Eagle Feather

No. 32
- Position: Fullback / Halfback / Tackle

Personal information
- Born: May 7, 1895 Irving, New York, U.S.
- Died: March 10, 1950 (aged 54) Irving, New York, U.S.
- Listed height: 6 ft 0 in (1.83 m)
- Listed weight: 220 lb (100 kg)

Career information
- College: Carlisle

Career history
- Oorang Indians (1922–1923);
- Stats at Pro Football Reference

= Eagle Feather =

American football player (1895–1950)

Beamus Pierce aka Eagle Feather (May 7, 1895 – March 10, 1950) was a professional football player who played in the National Football League during the 1922 and 1923 seasons.
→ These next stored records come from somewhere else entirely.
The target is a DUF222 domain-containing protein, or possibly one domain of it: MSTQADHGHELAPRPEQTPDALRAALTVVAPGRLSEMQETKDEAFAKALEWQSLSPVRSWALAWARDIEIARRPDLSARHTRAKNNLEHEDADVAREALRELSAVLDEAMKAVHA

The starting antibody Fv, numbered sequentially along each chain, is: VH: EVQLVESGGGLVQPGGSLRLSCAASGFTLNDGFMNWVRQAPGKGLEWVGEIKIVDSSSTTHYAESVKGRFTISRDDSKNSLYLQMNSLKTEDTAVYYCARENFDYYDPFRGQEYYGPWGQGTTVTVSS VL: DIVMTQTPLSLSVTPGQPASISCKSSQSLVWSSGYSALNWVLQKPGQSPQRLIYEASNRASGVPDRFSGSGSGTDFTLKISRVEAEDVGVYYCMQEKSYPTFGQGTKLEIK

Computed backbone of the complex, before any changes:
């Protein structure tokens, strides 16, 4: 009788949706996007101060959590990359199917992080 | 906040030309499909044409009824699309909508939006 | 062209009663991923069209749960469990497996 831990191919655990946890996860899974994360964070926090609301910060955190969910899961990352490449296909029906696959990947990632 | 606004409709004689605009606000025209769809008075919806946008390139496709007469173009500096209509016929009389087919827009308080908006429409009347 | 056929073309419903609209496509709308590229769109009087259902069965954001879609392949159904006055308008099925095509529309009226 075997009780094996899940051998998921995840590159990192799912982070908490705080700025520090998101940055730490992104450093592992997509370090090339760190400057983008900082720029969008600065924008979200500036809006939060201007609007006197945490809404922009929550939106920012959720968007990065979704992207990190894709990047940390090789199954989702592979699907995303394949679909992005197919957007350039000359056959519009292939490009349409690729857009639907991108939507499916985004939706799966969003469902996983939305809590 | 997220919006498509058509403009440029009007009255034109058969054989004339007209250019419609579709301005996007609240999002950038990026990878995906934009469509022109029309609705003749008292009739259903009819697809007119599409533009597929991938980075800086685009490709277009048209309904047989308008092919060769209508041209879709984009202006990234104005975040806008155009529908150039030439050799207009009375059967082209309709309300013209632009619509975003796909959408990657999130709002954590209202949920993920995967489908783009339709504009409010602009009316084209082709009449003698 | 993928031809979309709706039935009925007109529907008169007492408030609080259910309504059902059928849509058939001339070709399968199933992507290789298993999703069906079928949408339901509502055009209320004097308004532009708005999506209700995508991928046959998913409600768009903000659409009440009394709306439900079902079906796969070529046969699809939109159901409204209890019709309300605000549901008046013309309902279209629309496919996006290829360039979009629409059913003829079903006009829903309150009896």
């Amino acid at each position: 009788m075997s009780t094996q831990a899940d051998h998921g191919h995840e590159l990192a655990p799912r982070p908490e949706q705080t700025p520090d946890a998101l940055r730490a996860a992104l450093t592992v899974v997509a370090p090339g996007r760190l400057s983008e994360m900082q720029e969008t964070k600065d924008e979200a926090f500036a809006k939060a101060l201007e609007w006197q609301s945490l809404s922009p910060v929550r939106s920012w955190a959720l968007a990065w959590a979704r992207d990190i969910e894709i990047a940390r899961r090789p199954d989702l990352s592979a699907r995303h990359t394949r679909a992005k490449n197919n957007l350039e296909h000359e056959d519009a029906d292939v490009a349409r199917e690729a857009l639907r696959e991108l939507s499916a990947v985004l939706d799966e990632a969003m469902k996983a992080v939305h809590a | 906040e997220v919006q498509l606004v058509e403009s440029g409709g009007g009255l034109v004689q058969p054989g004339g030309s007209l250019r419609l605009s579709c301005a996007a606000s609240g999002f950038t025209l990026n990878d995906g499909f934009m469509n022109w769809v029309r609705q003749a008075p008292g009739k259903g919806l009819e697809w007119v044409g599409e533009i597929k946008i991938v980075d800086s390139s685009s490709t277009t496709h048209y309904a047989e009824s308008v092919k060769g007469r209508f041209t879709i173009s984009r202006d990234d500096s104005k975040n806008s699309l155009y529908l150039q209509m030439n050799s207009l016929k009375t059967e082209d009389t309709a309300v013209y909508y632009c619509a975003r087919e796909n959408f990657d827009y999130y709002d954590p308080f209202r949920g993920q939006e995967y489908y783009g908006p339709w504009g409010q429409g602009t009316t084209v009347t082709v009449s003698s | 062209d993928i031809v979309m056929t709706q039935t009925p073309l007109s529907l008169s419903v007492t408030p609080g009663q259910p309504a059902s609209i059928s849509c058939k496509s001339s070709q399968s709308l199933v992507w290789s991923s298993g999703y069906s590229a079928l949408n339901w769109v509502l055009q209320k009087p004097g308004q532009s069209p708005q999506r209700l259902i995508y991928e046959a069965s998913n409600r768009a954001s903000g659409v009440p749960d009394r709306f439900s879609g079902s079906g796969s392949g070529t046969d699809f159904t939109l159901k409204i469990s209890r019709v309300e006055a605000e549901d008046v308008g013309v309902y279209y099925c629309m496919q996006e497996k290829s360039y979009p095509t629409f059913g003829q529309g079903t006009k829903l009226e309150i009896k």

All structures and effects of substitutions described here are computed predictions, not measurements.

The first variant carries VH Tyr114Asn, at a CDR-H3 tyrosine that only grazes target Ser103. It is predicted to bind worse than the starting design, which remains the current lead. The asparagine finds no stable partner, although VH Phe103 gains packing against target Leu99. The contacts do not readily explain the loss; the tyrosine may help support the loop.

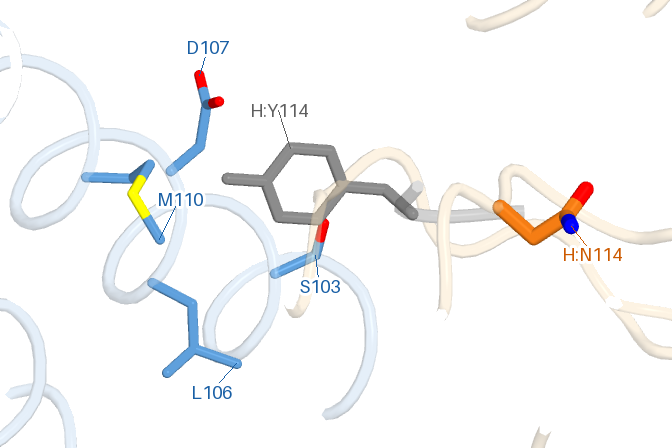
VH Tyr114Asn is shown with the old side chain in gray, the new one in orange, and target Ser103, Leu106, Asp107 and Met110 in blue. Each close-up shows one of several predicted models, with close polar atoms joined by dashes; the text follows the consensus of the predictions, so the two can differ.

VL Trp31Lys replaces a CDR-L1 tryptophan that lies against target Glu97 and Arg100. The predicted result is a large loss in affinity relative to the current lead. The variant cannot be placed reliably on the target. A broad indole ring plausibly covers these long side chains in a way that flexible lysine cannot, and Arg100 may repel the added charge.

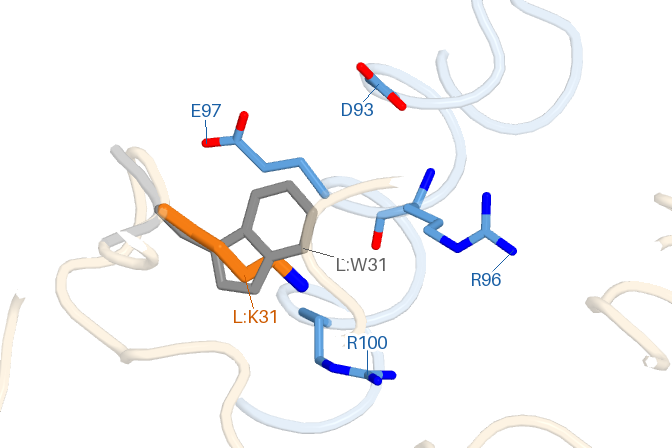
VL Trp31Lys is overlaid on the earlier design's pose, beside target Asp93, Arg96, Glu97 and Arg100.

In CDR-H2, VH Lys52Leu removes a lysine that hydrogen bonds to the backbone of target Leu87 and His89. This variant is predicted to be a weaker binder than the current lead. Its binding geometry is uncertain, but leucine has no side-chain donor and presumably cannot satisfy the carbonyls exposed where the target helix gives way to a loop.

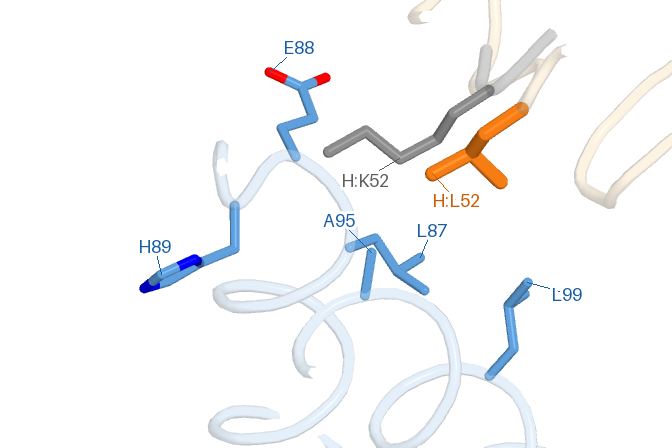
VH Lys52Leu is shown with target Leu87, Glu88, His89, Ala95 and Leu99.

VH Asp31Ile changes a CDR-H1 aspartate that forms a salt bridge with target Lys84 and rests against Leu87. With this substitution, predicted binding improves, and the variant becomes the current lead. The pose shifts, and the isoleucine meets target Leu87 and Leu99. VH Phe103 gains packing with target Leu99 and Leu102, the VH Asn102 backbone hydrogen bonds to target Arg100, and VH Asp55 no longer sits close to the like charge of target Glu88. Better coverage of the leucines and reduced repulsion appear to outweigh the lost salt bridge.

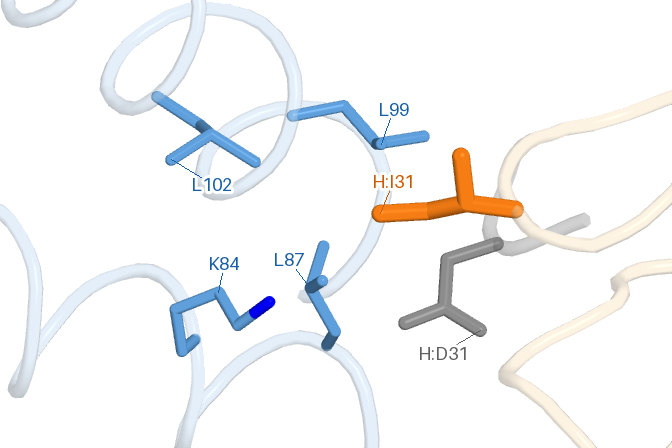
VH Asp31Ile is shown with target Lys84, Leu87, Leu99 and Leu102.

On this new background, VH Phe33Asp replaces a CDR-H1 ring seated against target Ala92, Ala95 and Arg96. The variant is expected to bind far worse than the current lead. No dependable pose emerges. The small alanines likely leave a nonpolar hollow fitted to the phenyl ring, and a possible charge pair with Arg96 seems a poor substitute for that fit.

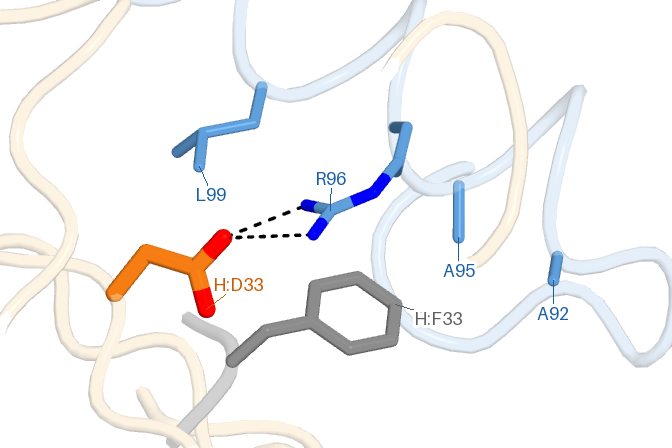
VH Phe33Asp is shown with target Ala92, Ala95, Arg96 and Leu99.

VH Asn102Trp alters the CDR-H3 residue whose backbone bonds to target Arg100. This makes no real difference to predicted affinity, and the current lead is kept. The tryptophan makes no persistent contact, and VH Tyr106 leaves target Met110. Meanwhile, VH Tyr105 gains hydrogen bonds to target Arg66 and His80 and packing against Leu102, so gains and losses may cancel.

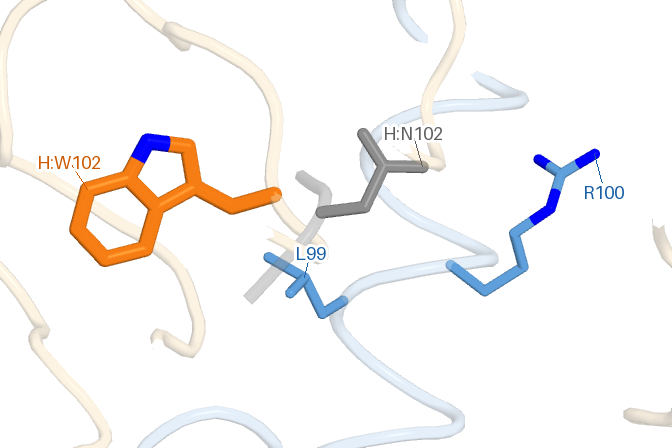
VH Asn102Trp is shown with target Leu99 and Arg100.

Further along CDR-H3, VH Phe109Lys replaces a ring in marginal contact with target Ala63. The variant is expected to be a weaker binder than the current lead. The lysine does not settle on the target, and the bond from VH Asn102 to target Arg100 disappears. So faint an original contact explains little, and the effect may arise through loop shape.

He played college football at the Carlisle Indian School, located in Carlisle, Pennsylvania, before joining the NFL's Oorang Indians. The Indians were a team based in LaRue, Ohio, composed only of Native Americans, and coached by Jim Thorpe. Eagle Feather was a Mohican.

On October 8, 1922, Eagle Feather and teammate Joe Guyon made history by making the Indians the first-team with two 100-yard rushers in one game. That game Guyon ran for 116 yards and 2 touchdowns off of 13 carries. Meanwhile, Eagle Feather ran for 109 yards on 16 carries for 1 touchdown as the Indians beat the Columbus Panhandles 20–6. During that game Eagle Feather's runs up the middle of the field were referred to as the main feature of the Oorang offense. He also served the team as a blocking back for Guyon in 13–6 loss to the Minneapolis Marines.